I am trying to use PyUpset package and it has test data in pickel which can be found here
I can ran the following code to view content and format of data
from pickle import load
with open('./test_data_dict.pckl', 'rb') as f:
data_dict = load(f)
data_dict
which showed data to be of following format, it just an example how it looks like,
[495 rows X 4 columns],
'adventure': title rating_avg \
0 20,000 Leagues Under the Sea (1954) 3.702609
1 7th Voyage of Sinbad, The (1958) 3.616279
rating_std views
0 0.869685 575
1 0.931531 258
[281 rows x 4 columns],
'romance': title rating_avg \
0 'Til There Was You (1997) 2.402609
1 1-900 (1994) 2.411279
rating_std views
0 0.669685 575
1 0.981310 245
I have been trying to format my csv data in this way and the closest I was able to get was using pandas to something like this
csv file in the following format,
Type_A, Type_B, Type_C
x1,x2,x3
y1,y2,y3
used pandas to import in dataframe and concat them together after adding an index
import pandas as pd
df=pd.read_csv(csv_file)
d1=df.Type_A.tolist()
d2=df.Type_B.tolist()
d3=df.Type_C.tolist()
then to add index used enumerate ()
d1_df=list(enumerate(d1, 1))
d2_df=list(enumerate(d2, 1))
d3_df=list(enumerate(d3, 1))
d1_df # this gives me [(1, 'x1'), (2, 'y1')]

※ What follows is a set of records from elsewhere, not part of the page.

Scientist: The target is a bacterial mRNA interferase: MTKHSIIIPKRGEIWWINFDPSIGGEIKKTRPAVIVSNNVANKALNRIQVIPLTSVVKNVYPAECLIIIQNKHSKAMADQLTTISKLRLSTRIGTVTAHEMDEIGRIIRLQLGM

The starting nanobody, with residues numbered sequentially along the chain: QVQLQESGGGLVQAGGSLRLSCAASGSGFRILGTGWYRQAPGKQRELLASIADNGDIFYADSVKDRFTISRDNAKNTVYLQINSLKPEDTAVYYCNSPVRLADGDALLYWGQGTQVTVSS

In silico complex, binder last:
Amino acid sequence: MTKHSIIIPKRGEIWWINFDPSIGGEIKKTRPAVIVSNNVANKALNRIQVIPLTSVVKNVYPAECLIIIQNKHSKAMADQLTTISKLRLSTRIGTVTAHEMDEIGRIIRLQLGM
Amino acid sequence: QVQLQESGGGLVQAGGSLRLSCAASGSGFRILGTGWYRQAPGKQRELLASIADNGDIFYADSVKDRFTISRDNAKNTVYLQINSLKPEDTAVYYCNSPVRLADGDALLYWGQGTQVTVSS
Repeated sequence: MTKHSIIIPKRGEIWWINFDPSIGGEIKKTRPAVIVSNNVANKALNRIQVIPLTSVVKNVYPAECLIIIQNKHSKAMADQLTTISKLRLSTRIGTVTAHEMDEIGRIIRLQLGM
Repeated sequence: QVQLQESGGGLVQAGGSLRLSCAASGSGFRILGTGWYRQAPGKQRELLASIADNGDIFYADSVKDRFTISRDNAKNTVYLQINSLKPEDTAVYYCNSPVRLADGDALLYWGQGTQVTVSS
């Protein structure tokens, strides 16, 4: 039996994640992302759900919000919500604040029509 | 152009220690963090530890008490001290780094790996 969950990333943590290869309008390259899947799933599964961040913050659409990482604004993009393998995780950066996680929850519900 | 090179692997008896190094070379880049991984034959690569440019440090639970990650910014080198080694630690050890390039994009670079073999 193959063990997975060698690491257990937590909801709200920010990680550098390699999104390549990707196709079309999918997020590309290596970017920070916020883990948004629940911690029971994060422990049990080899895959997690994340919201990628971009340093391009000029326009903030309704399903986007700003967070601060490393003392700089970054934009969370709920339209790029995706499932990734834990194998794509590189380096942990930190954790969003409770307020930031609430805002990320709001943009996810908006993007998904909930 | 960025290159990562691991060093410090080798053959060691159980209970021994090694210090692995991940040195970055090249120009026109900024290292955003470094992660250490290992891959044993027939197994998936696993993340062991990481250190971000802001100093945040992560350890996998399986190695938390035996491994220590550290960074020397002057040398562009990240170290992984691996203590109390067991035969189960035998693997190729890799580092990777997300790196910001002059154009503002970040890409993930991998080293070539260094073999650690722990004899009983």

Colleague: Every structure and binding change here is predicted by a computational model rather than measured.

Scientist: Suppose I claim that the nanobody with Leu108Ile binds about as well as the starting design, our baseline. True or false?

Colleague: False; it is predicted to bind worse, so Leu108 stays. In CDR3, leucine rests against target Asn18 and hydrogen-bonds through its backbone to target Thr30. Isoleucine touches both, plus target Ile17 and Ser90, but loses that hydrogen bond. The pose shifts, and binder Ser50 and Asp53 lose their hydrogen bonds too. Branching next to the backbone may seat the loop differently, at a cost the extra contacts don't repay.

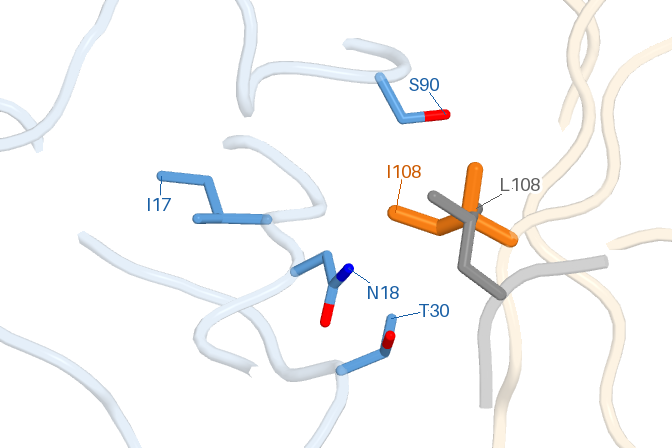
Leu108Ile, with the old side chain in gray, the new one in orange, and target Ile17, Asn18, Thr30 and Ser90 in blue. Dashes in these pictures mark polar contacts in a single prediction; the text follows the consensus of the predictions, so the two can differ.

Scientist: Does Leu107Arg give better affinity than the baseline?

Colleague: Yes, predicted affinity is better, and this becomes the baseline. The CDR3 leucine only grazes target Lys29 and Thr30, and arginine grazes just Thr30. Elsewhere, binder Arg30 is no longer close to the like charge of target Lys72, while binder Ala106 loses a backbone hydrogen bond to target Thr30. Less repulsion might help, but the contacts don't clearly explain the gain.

Now next I added lables Id and Value to dataframe
labels = ['Id','Value']
d1_df = pd.DataFrame.from_records(d1_df, columns=labels)
d2_df = pd.DataFrame.from_records(d2_df, columns=labels)
d3_df = pd.DataFrame.from_records(d3_df, columns=labels)
d1_df # this gives me Id Value
# 0 1 x1
# 1 2 y1
then combined all 3 into one dataframe and redefine Type_A , Type_B and Type_C
child_df = [d1_df, d2_df, d3_df]
labels2 = ['Type_A','Type_B','Type_C']
parent_df = pd.concat(child_df, keys=['Type_A', 'Type_B', 'Type_C'])
parent_df # out below
# Id Value
#Type_A 0 1 x1
# 1 2 y1
#Type_B 0 1 x2
# 1 2 y2
#Type_C 0 1 x3
# 1 2 y3
This is where I am struck, I think I am using wrong approach and it should be simpler to get data in the format how PyUpset used.